Governor Pascual Avenue forms a major spine of Malabon connecting barangays Potrero, Tinajeros, Acacia, Tugatog, Catmon, Baritan and Concepcion. It travels in a roughly east–west orientation, following the curves of the Tullahan River from Potrero in the east to Concepcion in the west. From its eastern terminus at MacArthur Highway as a small traffic circle called Pinagtipunan Circle in Potrero, the avenue runs to the northwest for 1.4 km through mainly industrial areas across Malabon's largest village. At its east end, the Malabon Zoo and Potrero Elementary School are notable landmarks. It turns to the west-southwest by the GIC Compound Industrial Road and crosses the Philippine National Railways line below the elevated North Luzon Expressway Harbor Link, which marks the western boundary of Potrero.

From this junction, where the Governor Pascual railway station is located, the avenue serves as the dividing line between Tinajeros and Acacia and also links to the northern edge of Tugatog near the intersection of Marcelo H. del Pilar Street. Along this section of Governor Pascual Avenue are many commercial establishments, including Robinsons Town Mall Malabon. The avenue winds through the heavily populated village of Catmon, where the Malabon People's Park is on a small side road just off Sanciangco Street. It then heads for an open marshland just before crossing the Lambingan Bridge to Concepcion over the Tullahan River.

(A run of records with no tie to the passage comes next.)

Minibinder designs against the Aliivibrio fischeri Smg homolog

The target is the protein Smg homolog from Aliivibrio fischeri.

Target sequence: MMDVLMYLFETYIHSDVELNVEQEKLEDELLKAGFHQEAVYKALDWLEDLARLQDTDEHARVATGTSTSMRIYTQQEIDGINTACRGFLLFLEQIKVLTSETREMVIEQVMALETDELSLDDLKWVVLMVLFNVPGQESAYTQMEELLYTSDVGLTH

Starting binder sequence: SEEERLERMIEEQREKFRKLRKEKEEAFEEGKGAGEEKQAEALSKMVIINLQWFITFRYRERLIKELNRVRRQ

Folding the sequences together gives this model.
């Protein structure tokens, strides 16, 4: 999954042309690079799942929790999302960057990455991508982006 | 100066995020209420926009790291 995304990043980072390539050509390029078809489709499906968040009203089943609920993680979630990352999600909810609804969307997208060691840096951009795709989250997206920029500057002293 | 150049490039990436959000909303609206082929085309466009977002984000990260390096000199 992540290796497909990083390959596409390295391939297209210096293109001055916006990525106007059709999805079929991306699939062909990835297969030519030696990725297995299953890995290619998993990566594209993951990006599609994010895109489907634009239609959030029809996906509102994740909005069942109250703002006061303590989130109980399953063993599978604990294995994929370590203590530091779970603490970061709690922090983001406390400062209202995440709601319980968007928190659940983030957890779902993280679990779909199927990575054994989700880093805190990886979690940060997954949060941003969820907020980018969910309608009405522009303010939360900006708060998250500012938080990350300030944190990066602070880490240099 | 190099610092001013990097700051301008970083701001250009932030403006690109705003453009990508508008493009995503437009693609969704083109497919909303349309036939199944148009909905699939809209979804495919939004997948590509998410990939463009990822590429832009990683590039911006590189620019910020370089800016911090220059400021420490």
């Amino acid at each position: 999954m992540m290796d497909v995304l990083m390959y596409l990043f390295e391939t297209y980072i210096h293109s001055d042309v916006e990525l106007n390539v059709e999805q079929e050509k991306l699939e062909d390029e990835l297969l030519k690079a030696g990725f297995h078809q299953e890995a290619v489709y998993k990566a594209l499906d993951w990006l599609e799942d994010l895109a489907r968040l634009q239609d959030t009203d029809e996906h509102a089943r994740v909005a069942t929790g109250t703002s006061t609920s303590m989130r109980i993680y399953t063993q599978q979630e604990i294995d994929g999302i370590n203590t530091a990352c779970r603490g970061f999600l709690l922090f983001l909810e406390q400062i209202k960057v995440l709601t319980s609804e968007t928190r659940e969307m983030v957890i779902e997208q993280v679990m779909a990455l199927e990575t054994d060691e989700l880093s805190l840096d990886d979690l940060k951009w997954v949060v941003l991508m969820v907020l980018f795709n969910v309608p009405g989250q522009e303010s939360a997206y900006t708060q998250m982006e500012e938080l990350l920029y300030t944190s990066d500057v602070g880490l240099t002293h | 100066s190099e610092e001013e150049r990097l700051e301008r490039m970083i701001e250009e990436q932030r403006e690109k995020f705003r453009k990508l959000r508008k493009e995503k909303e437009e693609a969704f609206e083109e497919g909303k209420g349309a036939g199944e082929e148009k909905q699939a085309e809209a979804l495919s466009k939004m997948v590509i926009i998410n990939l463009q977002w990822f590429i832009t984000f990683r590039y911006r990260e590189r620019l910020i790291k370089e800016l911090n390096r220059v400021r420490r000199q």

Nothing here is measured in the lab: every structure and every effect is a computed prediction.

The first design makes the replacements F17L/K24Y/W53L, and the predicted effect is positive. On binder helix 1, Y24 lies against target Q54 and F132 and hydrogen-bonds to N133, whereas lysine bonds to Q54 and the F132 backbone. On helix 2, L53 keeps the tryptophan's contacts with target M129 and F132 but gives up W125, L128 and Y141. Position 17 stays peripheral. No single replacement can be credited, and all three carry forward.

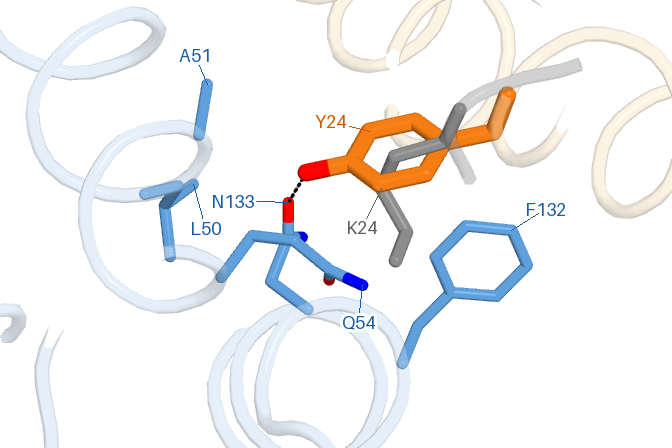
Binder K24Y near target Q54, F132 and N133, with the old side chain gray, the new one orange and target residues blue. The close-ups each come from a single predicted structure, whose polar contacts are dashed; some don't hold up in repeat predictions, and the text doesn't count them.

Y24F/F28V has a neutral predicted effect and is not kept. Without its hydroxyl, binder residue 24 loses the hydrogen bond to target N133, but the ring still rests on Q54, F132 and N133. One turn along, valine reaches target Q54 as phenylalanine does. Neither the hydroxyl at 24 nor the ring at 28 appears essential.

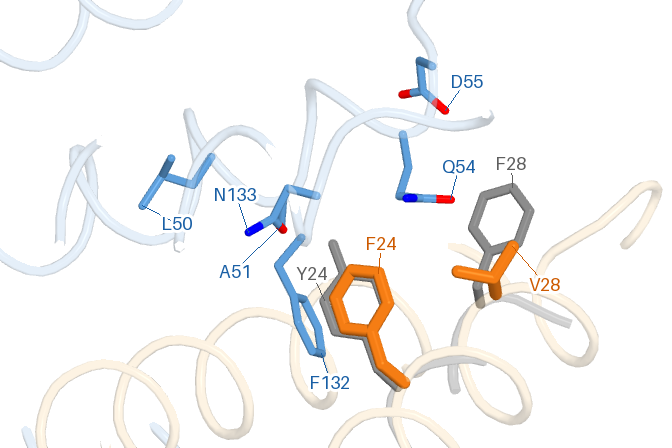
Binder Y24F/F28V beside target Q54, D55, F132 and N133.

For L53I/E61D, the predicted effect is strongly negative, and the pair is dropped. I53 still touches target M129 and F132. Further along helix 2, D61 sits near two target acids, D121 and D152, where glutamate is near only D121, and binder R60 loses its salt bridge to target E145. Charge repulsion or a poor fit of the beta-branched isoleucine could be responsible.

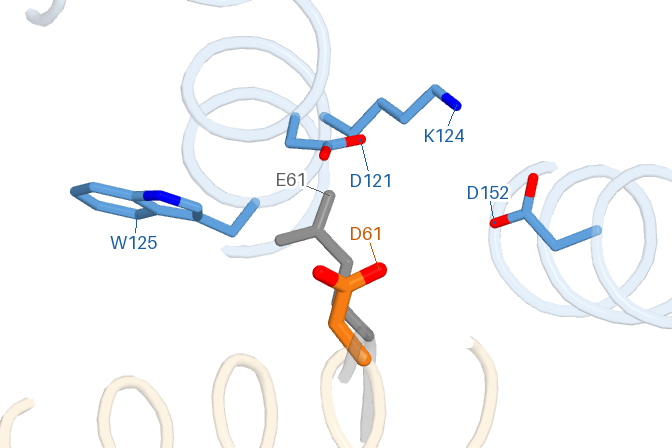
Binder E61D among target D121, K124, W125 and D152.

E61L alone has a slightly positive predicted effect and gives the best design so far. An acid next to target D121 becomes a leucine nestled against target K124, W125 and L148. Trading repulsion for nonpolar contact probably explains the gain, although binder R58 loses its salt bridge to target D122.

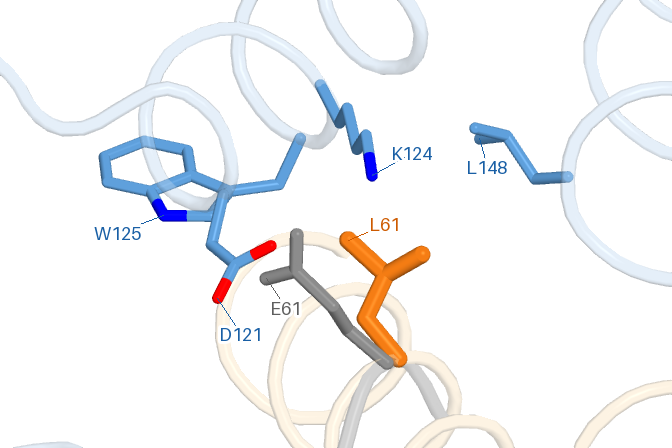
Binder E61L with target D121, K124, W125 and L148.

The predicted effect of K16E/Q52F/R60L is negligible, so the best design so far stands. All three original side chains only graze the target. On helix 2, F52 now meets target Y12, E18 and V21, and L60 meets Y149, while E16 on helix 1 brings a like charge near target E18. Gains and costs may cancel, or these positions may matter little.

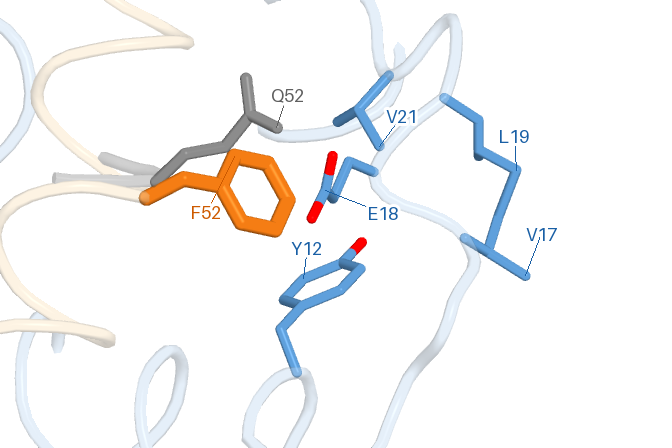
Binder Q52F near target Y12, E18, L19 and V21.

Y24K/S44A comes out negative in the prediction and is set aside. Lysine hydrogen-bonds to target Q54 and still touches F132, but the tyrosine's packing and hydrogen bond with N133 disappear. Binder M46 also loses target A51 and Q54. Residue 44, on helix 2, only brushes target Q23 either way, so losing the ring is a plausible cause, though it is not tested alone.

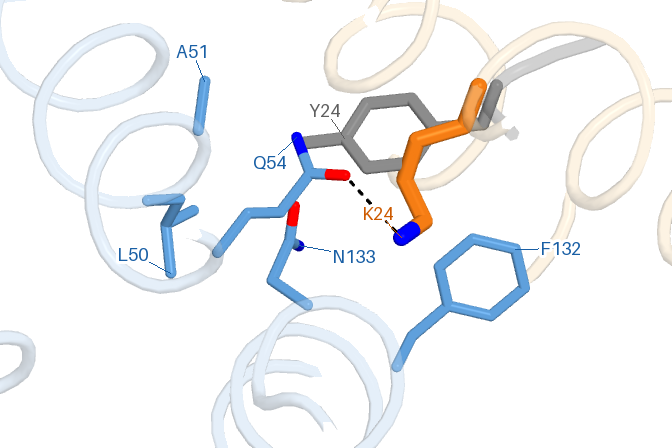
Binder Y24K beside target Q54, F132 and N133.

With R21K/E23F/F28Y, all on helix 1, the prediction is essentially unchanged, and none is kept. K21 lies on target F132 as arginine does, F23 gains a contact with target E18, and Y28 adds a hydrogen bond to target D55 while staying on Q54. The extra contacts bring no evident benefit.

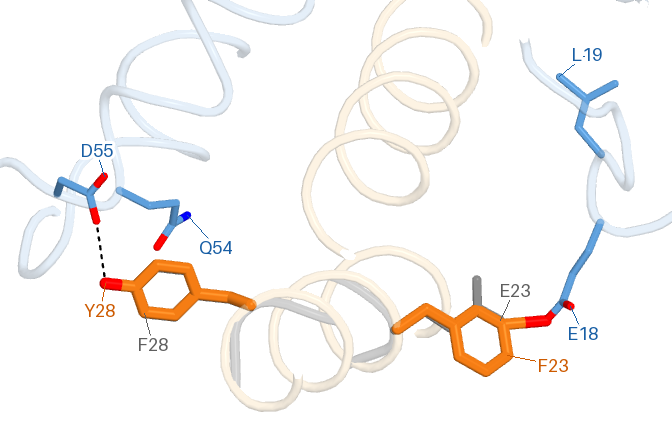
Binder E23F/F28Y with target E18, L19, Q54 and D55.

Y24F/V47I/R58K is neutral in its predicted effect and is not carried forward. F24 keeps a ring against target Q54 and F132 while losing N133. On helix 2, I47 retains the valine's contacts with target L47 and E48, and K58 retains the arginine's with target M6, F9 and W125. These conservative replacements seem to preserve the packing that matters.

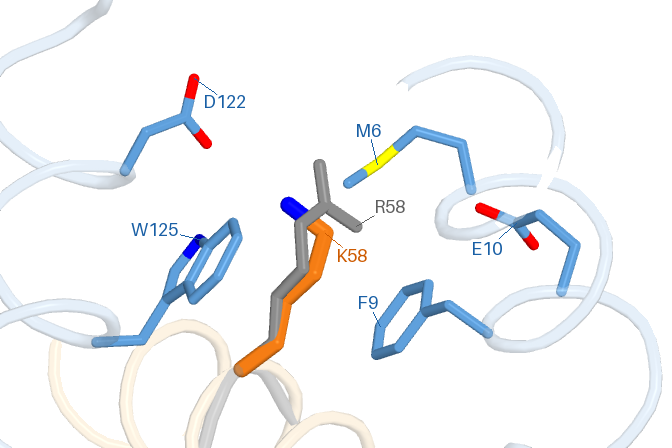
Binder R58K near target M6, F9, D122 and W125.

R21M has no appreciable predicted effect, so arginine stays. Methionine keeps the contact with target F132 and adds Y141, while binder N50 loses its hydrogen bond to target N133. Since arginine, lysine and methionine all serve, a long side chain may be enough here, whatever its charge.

West of the Lambingan Bridge, the avenue runs along the boundary between Baritan on the north and Concepcion on the south. This section of the avenue north of Malabon's poblacion is known for its gastronomic culture and is home to several restaurants serving the city's native delicacies, such as kakanin and Pancit Malabon, including Dolor's at Bernardo Street and Nanay's Pancit Malabon at Santa Ana Street. It is also the location of the José Rizal campus of Arellano University and the City of Malabon Polytechnic Institute. The avenue terminates at General Luna Street just north of the Concepcion Public Market.